8. What idea do you get as to the extent to which the Latinized Odyssey
was read from the fact that the Latin language was crystallized in form
shortly after the translation was made?

9. What does the rapid adoption of the Greek educational system, and the
later evolution of a native educational system out of it, indicate as to
the nature of Roman expansion?

10. Was the introduction of the Greek pedagogue as a fashionable adjunct
natural? Why?

11. Why is a period of very rapid expansion in a State likely to be
demoralizing? How may the demoralization incident to such expansion be
anticipated and minimized?

12. Why does the coming of large landed estates introduce important social
problems? Have we the beginnings of a social problem of this type?
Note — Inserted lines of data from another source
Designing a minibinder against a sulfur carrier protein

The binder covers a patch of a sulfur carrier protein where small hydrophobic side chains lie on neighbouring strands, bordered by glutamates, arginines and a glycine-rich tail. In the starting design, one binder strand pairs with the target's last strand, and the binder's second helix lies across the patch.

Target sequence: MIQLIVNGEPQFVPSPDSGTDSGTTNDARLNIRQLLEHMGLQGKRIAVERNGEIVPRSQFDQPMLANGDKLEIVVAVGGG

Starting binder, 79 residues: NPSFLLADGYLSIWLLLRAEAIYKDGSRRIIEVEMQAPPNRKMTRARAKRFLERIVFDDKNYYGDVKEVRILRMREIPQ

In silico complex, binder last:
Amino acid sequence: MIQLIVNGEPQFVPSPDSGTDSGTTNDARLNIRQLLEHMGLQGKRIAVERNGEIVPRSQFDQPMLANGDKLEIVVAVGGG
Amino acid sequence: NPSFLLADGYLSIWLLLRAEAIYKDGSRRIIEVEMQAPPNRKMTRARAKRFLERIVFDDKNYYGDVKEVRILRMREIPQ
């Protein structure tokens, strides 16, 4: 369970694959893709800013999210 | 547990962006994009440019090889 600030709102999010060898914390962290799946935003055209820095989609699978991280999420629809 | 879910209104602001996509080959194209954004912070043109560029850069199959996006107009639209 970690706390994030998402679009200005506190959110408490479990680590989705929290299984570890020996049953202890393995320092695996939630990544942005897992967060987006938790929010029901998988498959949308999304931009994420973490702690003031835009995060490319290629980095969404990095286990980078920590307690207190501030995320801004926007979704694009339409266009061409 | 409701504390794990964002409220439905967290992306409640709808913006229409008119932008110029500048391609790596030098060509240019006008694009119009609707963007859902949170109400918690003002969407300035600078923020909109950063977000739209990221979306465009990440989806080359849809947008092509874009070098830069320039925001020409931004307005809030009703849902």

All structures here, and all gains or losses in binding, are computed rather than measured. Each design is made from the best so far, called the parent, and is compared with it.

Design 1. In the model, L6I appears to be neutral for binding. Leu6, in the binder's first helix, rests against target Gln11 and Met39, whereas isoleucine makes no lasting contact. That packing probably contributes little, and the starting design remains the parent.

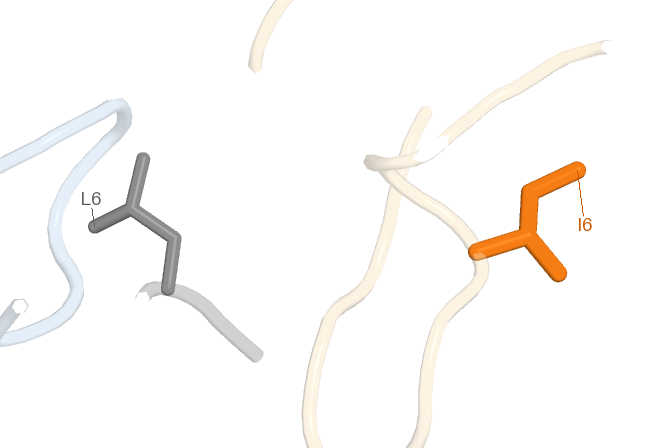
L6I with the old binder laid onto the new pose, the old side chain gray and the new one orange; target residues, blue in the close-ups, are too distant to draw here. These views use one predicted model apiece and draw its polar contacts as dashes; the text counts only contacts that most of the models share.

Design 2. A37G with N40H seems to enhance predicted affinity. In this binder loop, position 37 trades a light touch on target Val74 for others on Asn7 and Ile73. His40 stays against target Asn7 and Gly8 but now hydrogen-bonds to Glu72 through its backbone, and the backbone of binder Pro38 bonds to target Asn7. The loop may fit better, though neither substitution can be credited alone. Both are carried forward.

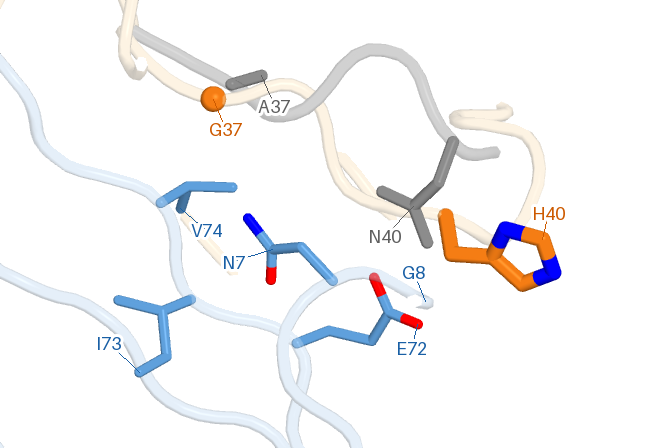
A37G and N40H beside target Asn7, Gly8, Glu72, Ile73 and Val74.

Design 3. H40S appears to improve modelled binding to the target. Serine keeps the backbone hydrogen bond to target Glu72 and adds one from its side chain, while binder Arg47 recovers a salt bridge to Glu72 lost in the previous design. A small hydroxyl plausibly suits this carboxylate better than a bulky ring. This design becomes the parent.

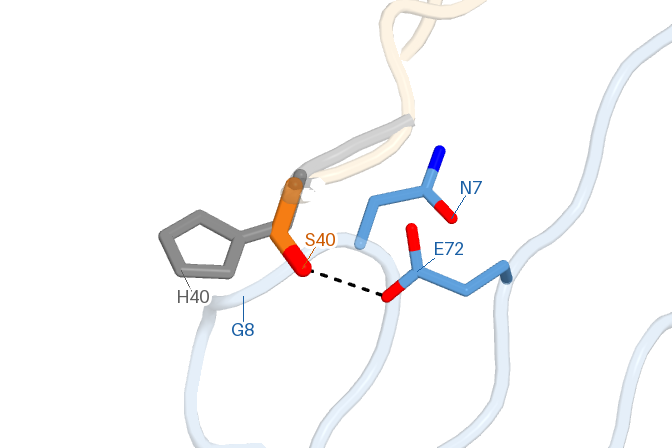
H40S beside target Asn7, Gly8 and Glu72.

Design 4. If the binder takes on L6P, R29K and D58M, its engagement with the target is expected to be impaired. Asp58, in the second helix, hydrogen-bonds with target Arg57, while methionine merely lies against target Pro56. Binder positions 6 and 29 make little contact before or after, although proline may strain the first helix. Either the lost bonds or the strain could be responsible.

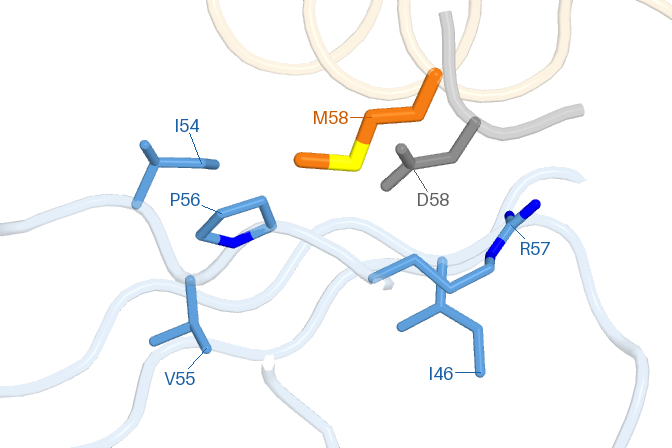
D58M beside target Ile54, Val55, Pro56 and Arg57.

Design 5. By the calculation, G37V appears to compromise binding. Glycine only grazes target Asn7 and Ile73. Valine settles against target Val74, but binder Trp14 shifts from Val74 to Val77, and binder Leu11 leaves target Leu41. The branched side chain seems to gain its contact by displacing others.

What
correctives have we that Rome did not have?

13. State the economic changes which hastened the introduction of a new
type of higher training at Rome.

14. Was the Hellenization of Rome which ensued a good thing? Why?

15. How do you account for Rome not developing a state school system in
the period of great national need and change, instead of leaving the
matter to private initiative? Do you understand that any large percentage
of youths in the Roman State ever attended any school?

16. Why do older people usually oppose changes in school work manifestly
needed to meet changing national demands?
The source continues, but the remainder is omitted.